We are also now painfully prone to give in to suspicion about almost everything inside and outside our limited circles except what we probably should be suspicious of – and that is ourselves.  We have generalized excess confidence in what we “know” in part based on an excessive reliance on smart-phone mediated judgments.   We “know” what “other people” are thinking and feeling without asking.  We “know” how deplorable the “deplorables” are and how virtuous the intent is of those who share our political or religious judgments.   We know.

In a world where “explanations of vote” — in both the narrow and larger sense — are neither required nor requested, we are left to blithely assume much of the worst about the people and things that offend or allegedly threaten us.  No honest inquiries are made, and none are anticipated.

This edgy, suspicious worldview is neither as clever as we make it out to be nor helpful to the peaceful, inclusive world that many of us say we are trying to build.  And it is by no means inevitable.  Last week, the New York Chapter of Women in International Security held a discussion entitled “Perspectives on Colombia’s Peace Process.”   While there were several helpful interventions of note, the star of the discussion was Laura Ulloa, a woman twice kidnapped in Colombia by the FARC who has worked since at demobilizing combatants and improving life for underserved populations in her country.

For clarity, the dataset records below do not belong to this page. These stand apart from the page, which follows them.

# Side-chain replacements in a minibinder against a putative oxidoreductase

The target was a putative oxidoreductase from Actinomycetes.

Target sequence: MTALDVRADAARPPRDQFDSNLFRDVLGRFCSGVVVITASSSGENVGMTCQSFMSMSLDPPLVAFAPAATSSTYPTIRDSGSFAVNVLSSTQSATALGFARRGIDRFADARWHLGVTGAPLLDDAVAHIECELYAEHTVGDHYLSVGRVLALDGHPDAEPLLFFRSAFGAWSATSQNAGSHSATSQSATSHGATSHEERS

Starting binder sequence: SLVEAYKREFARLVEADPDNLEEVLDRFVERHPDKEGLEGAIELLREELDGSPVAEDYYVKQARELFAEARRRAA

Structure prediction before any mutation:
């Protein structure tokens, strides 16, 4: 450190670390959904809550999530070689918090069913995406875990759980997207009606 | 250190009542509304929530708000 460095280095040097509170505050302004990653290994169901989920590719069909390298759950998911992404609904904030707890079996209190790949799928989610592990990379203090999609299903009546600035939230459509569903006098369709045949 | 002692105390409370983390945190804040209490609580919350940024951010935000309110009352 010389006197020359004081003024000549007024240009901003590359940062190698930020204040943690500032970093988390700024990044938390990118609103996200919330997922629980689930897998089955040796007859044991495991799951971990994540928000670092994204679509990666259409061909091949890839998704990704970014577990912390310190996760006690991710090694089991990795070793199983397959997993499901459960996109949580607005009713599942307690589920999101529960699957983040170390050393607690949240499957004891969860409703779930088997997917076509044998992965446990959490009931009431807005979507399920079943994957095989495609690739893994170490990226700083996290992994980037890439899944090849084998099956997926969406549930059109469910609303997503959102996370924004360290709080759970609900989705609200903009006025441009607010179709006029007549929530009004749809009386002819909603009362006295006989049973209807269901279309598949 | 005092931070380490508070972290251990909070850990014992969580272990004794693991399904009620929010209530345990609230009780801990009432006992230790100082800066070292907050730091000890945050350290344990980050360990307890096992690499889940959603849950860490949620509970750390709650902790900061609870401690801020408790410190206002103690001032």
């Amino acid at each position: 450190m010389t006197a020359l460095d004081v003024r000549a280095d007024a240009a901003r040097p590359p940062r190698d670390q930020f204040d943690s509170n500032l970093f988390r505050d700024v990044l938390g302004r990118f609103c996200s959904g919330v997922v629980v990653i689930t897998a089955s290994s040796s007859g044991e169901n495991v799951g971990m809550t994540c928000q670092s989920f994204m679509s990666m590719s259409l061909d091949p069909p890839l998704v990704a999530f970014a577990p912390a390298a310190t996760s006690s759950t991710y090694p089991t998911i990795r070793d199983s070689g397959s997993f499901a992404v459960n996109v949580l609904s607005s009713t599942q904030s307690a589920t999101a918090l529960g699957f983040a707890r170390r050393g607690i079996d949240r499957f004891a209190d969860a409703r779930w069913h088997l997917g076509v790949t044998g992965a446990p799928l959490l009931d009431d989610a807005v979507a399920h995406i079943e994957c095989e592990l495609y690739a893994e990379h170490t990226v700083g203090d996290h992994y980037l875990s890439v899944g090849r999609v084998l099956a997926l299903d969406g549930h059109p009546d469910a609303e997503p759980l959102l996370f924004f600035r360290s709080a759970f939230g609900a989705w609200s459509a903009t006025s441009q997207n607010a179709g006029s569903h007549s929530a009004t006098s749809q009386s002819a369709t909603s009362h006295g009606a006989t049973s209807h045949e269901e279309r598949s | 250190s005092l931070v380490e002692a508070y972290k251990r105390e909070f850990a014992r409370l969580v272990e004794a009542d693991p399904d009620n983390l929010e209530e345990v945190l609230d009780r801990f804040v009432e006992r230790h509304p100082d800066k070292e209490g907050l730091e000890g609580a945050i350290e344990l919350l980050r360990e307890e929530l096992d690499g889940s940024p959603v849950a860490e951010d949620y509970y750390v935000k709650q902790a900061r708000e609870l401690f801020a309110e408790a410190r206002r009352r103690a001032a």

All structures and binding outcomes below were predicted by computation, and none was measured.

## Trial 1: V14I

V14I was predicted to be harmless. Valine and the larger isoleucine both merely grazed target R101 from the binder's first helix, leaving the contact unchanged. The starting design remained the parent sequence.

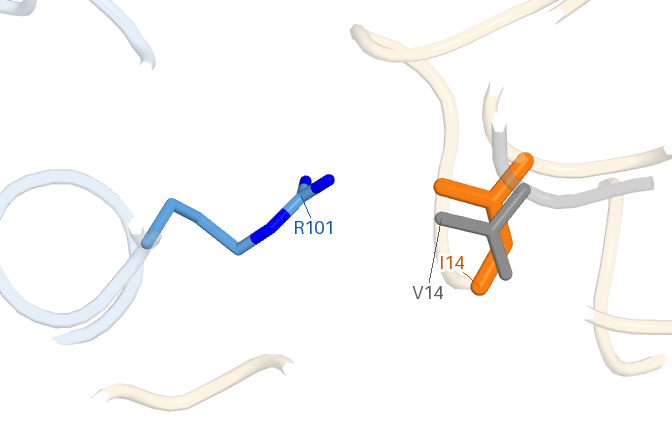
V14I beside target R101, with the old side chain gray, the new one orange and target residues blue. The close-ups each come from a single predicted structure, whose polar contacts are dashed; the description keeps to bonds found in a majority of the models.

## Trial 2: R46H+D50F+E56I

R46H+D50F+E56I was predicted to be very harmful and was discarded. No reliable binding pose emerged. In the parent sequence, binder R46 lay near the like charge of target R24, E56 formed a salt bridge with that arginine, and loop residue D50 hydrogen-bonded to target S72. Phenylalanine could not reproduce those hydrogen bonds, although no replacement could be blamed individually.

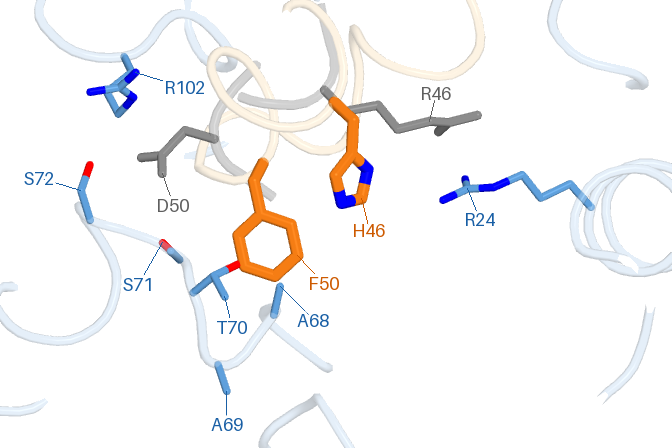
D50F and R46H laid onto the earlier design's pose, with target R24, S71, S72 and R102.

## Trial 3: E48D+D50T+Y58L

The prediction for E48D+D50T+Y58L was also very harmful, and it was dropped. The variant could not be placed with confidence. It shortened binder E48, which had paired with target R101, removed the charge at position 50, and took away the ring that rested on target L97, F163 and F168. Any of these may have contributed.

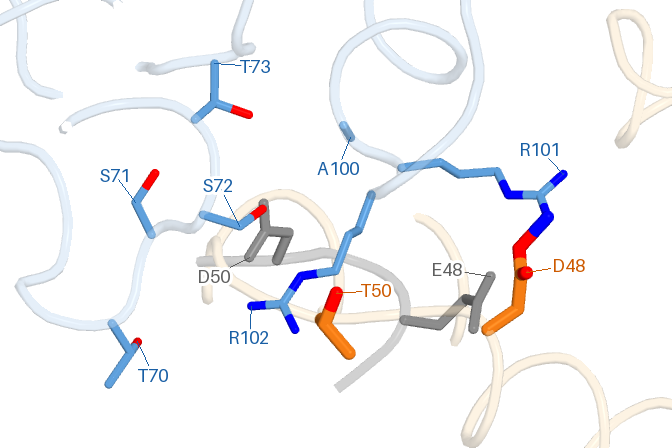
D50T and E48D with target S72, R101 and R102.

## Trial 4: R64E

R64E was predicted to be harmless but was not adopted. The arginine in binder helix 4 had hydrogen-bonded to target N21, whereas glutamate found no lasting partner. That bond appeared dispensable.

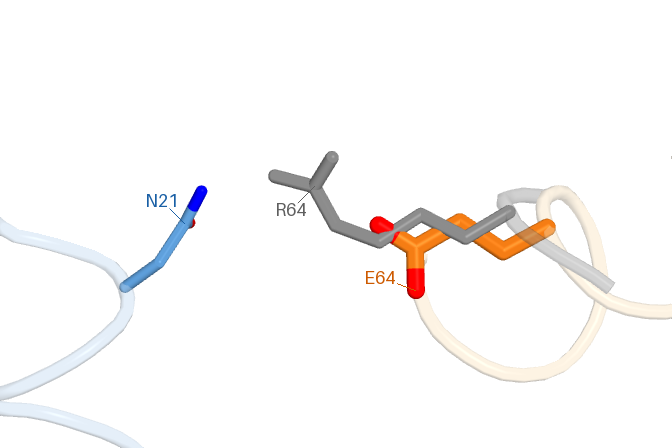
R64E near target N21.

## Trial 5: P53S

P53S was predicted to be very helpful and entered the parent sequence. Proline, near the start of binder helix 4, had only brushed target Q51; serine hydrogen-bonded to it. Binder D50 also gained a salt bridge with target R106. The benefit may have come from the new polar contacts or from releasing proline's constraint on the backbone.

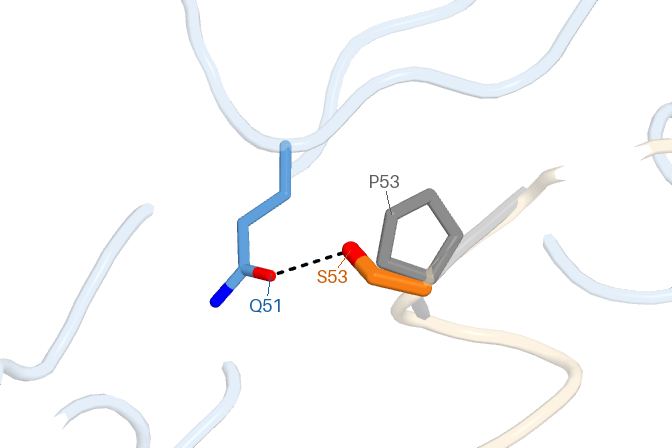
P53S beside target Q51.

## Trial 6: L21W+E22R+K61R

As many of you recognize, Colombia went through its own crisis of “no” as the (voluminous) peace agreement that had been negotiated was rejected in its initial iteration.   As with other countries facing similar political turmoil, the recrimination in Colombia was evident as soon as the verdict was clear.  Do “these people” not want peace?   How could so many of “those people” fail to vote?  The questions, if seems, were largely rhetorical, born largely out of pain and frustration from a long war with adversaries obsessed about but little understood.

Laura’s take was refreshing.  She highlighted efforts to revise the agreement prior to its resubmission to voters.  She explained how her time with the FARC, while alarming at times, eventually humanized her feelings towards people whose life experience has largely been about the conduct and consequences of war.   Without condemning the FARC (or the government for that matter), she pointed to the need to put “truth first:” the truth about the violence, to be sure, but also the truth about the years of social neglect, disparagement and displacement.  The full truth is what she sought, not a self-interested version by one or more of the parties.  After all, she noted, we are seeking “agreement” on how to move forward together towards a more peaceful, inclusive society. This is not surrender.

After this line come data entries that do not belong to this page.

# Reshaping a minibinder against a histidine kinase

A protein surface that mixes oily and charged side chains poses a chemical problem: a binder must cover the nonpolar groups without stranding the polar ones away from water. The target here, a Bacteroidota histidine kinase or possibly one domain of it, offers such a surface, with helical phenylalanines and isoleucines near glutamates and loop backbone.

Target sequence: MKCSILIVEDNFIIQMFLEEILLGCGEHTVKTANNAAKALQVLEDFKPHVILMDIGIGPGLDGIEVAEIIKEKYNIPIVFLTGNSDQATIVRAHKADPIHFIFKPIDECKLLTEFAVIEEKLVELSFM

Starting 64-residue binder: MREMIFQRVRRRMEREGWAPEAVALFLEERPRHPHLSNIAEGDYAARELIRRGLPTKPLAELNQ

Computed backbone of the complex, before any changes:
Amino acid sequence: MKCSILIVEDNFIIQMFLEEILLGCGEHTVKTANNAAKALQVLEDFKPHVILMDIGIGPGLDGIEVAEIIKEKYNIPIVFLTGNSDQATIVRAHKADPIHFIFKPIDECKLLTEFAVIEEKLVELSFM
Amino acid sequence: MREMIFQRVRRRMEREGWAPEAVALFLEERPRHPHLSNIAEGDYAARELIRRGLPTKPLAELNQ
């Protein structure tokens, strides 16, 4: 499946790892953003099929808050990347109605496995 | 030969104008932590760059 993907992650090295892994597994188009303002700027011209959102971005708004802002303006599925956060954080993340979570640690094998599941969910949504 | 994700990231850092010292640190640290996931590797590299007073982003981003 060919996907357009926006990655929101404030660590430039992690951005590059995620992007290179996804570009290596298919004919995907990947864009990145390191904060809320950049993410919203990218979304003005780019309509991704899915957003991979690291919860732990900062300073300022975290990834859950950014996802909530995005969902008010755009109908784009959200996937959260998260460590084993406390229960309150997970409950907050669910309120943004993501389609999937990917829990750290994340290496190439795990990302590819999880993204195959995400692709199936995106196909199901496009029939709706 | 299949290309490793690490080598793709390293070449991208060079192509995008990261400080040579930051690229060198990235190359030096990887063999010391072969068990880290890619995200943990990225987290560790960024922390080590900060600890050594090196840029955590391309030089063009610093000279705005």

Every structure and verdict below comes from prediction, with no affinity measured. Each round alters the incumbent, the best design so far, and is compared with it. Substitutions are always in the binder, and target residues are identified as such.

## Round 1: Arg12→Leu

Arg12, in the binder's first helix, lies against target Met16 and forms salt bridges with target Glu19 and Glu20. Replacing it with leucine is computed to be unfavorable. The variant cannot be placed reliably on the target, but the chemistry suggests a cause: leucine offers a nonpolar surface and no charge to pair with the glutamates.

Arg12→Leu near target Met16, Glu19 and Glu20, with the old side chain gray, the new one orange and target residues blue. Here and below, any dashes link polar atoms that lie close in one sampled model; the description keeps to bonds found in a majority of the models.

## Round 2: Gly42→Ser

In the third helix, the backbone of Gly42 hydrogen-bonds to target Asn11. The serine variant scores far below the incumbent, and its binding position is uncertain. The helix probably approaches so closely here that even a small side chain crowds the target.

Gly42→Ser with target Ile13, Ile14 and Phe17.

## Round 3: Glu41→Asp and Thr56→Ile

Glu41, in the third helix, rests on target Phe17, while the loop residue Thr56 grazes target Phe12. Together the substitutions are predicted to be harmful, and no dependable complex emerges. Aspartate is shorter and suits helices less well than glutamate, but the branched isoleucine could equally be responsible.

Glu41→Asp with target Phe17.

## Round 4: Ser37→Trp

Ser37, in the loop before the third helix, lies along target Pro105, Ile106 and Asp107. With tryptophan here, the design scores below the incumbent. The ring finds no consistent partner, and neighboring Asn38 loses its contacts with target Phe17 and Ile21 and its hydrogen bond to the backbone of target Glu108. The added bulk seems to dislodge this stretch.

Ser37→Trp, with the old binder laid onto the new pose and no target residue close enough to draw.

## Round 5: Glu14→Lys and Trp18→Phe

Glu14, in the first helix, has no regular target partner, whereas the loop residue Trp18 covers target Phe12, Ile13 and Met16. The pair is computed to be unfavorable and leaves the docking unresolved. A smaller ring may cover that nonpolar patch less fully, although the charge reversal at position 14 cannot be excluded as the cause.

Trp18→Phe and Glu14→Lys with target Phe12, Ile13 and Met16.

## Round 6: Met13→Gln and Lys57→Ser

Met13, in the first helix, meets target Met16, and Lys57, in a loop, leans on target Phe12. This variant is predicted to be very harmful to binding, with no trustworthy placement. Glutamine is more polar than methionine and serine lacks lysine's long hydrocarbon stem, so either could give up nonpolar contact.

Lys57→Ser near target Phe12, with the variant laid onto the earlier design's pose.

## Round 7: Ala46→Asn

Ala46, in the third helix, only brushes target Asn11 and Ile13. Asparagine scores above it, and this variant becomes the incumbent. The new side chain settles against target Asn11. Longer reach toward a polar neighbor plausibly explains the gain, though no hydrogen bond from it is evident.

And she communicated all of this seemingly with no traces of anger or bitterness.  She was firm in her convictions, but in a way that invited discussion, learning, flexibility in the face of overly-hardened opinions.  It is clear that she has spent much of her life watching and listening, not assuming and dictating.  She didn’t “know” for certain why people voted the way they did in this initial referendum or why some failed to vote at all; but she was certain that the reasons were diverse and complex, and she believed that those things “wrong” with the agreement – as with the country in which the agreement would be implemented – could (and would) ultimately be fixed.

This all was a wonderful reminder for me and others in the room.   Request more “explanations” and then listen respectfully to the answers.  Speak to others with less of an accusing edge.  Assume less, especially about the motives and intentions of those who appear to “vote” against our interests.

“No” is a complex word that is tied to some of the best and worst in our politics and in ourselves.   More “explanations” solicited and accepted would help heal our many current divides.